The ghostly voice of Richard Hatfield echoes through the political ballyhoo over the blockbuster deal that could see Hydro-Quebec take over the New Brunswick electricity system by next spring. The long-serving Tory premier of New Brunswick, who died in 1991, left behind a series of frank, taped interviews. In them he expressed, among other things, biting criticism of what he saw as the imperious attitude of Nova Scotia towards its Atlantic neighbours – New Brunswick in particular.

In Nova Scotia he saw “a very narrow sense of provincial parochialism that, if it’s not 100 per cent or 101 per cent better for Nova Scotia, Nova Scotia wants no part of anything that has to do with partnership or co-operative effort or what have you.” That’s one-sided and perhaps unfair, for the truth is that the Atlantic provinces collectively have done a very poor job of working together on common interests despite much bafflegab on the subject.

What would Hatfield say now about the laments from two of Nova Scotia’s political leaders, Premier Darrell Dexter and Opposition Leader Stephen McNeil, about failure in the recent past to forge an Atlantic energy policy? Now Dexter and his Newfoundland counterpart, Danny Williams, are pleading with (or demanding that) New Brunswick Premier Shawn Graham give them written guarantees that they’ll be able to move power though that province into New England after the deal goes through.

Had there been less me-first parochialism on the part of Atlantic province leaders in years past, might they have found the vision to devise a mutually beneficial energy partnership before an aggressive and well-resourced Hydro-Quebec was ready to move in with an offer the Graham government could not to refuse?

Perhaps such an opportunity will come again, since the Graham government, facing an election within a year, appears to be losing the battle for the hearts and minds of New Brunswickers on the proposed Hydro-Quebec takeover. But right now it’s understandable that New Brunswick government politicians are sounding a little testy about the overtures from Dexter and Williams.

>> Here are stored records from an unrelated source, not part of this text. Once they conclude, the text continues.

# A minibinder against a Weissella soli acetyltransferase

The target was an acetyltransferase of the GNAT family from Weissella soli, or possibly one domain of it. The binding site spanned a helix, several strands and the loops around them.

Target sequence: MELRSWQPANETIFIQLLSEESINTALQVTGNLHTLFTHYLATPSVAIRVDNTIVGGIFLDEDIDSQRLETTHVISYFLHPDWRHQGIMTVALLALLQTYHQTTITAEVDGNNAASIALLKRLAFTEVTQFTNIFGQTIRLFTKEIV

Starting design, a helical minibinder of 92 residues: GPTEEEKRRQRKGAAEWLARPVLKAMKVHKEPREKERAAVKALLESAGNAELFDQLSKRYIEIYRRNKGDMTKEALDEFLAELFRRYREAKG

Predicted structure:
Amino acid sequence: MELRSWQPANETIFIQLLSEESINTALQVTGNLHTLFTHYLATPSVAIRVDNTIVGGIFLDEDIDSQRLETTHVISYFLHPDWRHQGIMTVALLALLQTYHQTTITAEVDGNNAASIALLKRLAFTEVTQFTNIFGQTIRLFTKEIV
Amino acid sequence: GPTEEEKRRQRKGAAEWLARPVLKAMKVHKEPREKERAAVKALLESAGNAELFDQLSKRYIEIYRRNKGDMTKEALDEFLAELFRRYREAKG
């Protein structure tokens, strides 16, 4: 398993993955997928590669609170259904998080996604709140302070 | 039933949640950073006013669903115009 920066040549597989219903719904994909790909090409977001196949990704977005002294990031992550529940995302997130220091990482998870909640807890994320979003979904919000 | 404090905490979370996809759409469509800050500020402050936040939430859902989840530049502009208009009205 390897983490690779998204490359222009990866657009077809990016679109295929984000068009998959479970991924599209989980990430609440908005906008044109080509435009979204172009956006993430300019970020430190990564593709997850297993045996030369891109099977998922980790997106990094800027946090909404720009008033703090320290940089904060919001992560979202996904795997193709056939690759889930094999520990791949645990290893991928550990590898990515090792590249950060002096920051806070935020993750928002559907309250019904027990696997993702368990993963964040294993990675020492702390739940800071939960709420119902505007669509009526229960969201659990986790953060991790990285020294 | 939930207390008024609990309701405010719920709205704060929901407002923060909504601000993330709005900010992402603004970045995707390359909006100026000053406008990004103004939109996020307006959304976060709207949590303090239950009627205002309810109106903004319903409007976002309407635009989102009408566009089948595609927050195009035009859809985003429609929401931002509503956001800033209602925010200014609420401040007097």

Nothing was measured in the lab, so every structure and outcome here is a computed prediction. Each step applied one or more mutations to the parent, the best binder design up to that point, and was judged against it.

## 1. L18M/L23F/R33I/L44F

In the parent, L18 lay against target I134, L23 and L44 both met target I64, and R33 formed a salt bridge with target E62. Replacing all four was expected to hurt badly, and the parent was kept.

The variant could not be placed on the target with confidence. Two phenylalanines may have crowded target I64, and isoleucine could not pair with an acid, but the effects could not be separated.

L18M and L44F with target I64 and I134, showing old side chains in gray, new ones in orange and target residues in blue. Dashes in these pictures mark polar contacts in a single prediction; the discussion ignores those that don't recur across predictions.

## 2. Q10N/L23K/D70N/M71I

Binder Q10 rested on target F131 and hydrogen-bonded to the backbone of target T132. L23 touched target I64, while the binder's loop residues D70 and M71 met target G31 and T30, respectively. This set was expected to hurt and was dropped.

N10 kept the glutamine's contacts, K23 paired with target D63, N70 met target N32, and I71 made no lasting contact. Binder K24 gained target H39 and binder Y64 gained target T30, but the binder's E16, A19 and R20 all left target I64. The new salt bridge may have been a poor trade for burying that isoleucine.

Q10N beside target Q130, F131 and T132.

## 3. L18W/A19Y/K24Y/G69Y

The concern over transmission grid access is legitimate, however, as U.S. energy expert Gordon L. Weil confirms in an analysis of the proposed deal released Thursday by the Halifax-based Atlantic Institute for Market Studies. Weil offers the dubious assurance that the best chance for the locked-in provinces to ensure grid access may come through the American regular, the Federal Energy Regulatory Commission, which has rules for controlling market dominance on the part of utilities sending power south across the border.

Here in the region, the analysis suggests, there will be no effective regulator on transmission access other than Quebec. Ottawa is absent. The Harper government is attempting to bring in national securities regulation, with the voluntary participation of provinces, but this timid step in the name of economic union is about the most we can expect along those lines. A federal government that would force provinces to play fair in the movement of energy sounds like an idea from a long forgotten past when the national interest meant something.